这一时期的诗歌,同时继承了杜甫以诗代史的传统。在《三元里》一诗中,张维屏热情歌颂了三元里人民的抗英斗争业绩,表达了强烈的爱国主义精神:“妇女齐心亦健儿,犁锄在手皆兵器。乡分远近旗斑斓,什队百队沿奚山。众夷相视忽变色,黑旗死仗难生还…”全诗通俗晓畅,气韵和谐流转,是清代乐府诗中不可多得的珍品。

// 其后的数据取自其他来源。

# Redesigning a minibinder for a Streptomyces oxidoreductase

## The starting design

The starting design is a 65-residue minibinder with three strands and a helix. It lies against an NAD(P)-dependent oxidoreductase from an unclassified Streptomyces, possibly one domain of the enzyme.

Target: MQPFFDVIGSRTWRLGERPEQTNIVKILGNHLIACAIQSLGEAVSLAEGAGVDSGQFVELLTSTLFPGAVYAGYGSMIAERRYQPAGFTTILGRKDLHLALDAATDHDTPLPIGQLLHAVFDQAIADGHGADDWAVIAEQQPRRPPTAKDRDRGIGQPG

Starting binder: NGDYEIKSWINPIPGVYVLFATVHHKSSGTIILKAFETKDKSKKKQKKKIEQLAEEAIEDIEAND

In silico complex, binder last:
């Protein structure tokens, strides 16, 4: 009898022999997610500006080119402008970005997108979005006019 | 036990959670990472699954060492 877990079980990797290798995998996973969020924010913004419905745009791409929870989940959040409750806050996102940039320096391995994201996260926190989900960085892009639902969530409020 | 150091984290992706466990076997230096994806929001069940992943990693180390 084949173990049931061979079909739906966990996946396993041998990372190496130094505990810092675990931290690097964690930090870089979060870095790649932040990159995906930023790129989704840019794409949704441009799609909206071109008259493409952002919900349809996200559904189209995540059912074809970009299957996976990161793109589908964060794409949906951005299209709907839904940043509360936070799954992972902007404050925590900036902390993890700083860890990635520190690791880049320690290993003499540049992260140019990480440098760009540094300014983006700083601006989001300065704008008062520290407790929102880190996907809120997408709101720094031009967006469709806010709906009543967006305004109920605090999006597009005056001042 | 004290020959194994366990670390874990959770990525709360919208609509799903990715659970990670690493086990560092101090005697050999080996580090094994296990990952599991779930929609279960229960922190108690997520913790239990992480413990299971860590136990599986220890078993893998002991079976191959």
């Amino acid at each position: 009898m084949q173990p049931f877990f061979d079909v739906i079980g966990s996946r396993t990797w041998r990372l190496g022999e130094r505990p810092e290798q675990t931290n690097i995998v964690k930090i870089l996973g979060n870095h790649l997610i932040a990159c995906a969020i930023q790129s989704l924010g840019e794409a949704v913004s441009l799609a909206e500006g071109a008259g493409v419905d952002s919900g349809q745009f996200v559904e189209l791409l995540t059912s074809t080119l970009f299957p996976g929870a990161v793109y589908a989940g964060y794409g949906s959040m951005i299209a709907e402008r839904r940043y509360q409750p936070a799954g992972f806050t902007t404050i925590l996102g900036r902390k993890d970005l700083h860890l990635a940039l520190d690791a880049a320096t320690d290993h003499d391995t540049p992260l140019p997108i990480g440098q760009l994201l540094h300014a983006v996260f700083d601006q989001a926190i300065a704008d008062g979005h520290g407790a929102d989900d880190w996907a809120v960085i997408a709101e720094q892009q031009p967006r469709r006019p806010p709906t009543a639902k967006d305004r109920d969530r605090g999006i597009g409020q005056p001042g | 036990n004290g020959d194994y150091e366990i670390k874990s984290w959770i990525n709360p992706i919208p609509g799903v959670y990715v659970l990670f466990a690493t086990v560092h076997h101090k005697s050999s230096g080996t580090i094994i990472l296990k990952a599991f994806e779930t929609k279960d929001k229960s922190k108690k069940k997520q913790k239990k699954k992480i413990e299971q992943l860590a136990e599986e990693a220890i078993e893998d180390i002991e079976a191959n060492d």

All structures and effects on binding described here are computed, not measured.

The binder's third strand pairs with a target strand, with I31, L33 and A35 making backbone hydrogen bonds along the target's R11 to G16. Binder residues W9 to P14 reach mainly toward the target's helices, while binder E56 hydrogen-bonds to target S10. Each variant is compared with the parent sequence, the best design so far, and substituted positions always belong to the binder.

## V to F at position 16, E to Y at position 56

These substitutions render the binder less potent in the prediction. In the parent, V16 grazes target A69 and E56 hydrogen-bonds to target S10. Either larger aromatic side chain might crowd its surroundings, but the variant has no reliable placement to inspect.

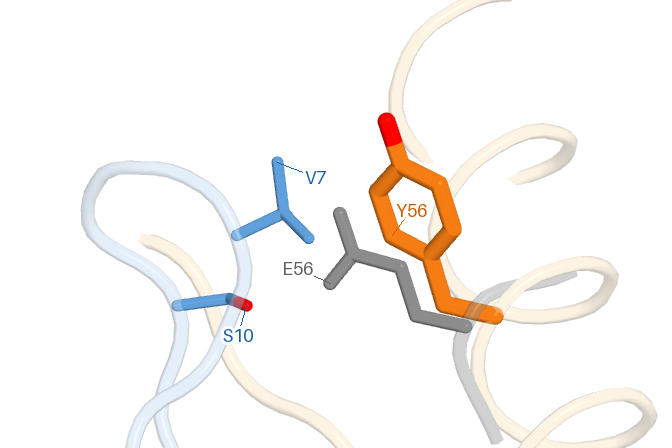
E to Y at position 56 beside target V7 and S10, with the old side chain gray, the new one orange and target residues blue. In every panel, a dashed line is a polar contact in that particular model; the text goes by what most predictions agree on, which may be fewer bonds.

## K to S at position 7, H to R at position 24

鸦片战争期间的诗歌,从现实主义出发,饱蘸爱情深情,或慷慨激昂,或含蓄隐晦,成为诗界革命的先河。
2、拘囿一隅与放眼世界
钱谦益被推为一代宗匠,他有很多情景交融的佳作,其著名的山水诗《黄山组诗》更是诗坛上较早歌咏黄山胜景的著名诗篇。但此时清诗描写的范畴,仍然局限于国内的山水名胜。
雍正年间,宁远大将军岳钟琪率军西征。他的诗歌继承了盛唐边塞诗人的豪迈,长于描绘边塞的雄奇景色和军旅的艰苦生活,《早秋塞上闻笛》《夜宴诸将席散独坐书怀》诸作,战争顺利时充满奋发向上的自豪感,不顺利时表达思乡之情和忧苦感慨。
道光年间鸦片战争爆发,清朝被列强用炮舰强行纳入了世界格局之中。同治初年,斌椿偕同文馆学生游历欧洲,沿途写下了《红海吟》《芬兰登岸一游》《进地中海峡口》等诗篇,开晚清域外诗歌之先河。光绪年间,黄遵宪、王韬、康有为、梁启超等大批诗人走出国门,游历各国。在他们的诗歌里,既有神秘的埃及金字塔、苏伊士运河,也有槟榔屿的热带风光;既有欧洲的巴黎铁塔、伦敦大雾,也有富士山的绚丽樱花,甚至描写了北极冰峰和极昼景观。
3、理想主义与现实主义
道光十九年(1839),也就是鸦片战争的前一年,龚自珍辞官南归,在途中写下了著名的《己亥杂诗》。此时的龚自珍,依然胸怀理想,为了国家和人民,不惜化身春泥,“落红不是无情物,化作春泥更护花。”(己亥杂诗·其五)期待着杰出人物涌现,一扫笼罩九州的沉闷和迟滞,使中国大地焕发勃勃生机。“我劝天公重抖擞,不拘一格降人材。”(己亥杂诗·其二百二十)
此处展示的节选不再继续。